■ Information supplied
- - -

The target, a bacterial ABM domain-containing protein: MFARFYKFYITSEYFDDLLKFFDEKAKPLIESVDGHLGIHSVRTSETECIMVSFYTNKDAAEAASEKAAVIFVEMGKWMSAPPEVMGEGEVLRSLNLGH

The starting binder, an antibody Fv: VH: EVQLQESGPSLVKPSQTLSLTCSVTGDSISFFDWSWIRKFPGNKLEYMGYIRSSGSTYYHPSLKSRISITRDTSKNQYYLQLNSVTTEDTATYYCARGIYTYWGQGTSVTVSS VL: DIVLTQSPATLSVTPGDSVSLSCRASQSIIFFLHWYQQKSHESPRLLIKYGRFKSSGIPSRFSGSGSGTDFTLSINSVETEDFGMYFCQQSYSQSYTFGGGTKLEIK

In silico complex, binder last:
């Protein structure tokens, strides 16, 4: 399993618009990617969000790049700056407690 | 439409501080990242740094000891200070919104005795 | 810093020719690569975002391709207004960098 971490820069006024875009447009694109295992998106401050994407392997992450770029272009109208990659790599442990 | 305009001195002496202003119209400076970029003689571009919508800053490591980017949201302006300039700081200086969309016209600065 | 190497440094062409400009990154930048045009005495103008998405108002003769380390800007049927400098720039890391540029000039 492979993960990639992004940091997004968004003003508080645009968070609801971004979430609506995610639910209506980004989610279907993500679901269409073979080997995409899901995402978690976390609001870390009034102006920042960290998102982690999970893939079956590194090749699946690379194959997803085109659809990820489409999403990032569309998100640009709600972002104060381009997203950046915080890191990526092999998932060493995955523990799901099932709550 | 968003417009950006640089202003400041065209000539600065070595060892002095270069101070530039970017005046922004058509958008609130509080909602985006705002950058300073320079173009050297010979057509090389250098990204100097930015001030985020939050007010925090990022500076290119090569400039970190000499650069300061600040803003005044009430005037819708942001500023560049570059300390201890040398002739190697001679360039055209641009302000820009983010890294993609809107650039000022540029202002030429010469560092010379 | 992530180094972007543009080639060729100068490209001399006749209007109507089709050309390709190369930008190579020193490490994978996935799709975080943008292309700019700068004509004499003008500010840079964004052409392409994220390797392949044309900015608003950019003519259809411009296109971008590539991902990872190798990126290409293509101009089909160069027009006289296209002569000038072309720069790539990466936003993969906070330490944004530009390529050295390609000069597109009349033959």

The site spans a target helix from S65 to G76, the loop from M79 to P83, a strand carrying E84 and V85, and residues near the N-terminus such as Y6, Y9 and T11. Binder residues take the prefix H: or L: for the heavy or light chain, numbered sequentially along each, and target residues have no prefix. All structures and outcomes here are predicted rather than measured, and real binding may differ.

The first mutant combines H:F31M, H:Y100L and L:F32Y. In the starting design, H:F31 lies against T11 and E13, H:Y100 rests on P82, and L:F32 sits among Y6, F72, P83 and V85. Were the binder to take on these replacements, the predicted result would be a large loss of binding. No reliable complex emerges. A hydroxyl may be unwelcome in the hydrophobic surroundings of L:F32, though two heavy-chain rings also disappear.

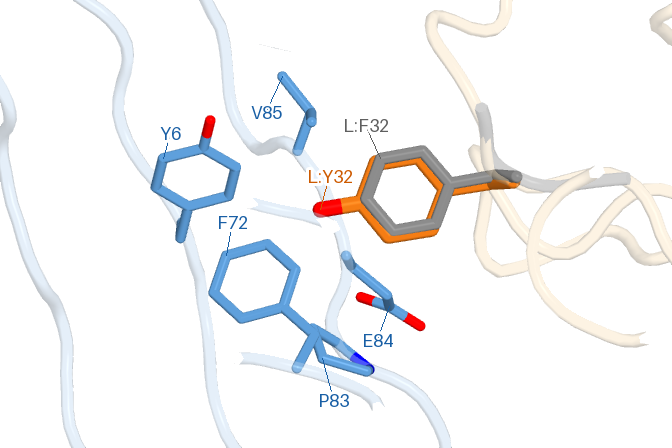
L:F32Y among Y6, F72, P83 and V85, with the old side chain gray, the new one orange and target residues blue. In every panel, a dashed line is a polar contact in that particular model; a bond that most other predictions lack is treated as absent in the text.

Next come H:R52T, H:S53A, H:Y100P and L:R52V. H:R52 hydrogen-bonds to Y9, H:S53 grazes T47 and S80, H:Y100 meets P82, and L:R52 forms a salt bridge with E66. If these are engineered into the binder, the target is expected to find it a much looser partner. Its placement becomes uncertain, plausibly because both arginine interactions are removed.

- - -

■ What the task asks
Everything starting at the line containing "The starting binder, an" and ending at the line containing "In silico complex, binder" in the records above should be repeated exactly, and only that.

■ Answer below
The starting binder, an antibody Fv: VH: EVQLQESGPSLVKPSQTLSLTCSVTGDSISFFDWSWIRKFPGNKLEYMGYIRSSGSTYYHPSLKSRISITRDTSKNQYYLQLNSVTTEDTATYYCARGIYTYWGQGTSVTVSS VL: DIVLTQSPATLSVTPGDSVSLSCRASQSIIFFLHWYQQKSHESPRLLIKYGRFKSSGIPSRFSGSGSGTDFTLSINSVETEDFGMYFCQQSYSQSYTFGGGTKLEIK

In silico complex, binder last:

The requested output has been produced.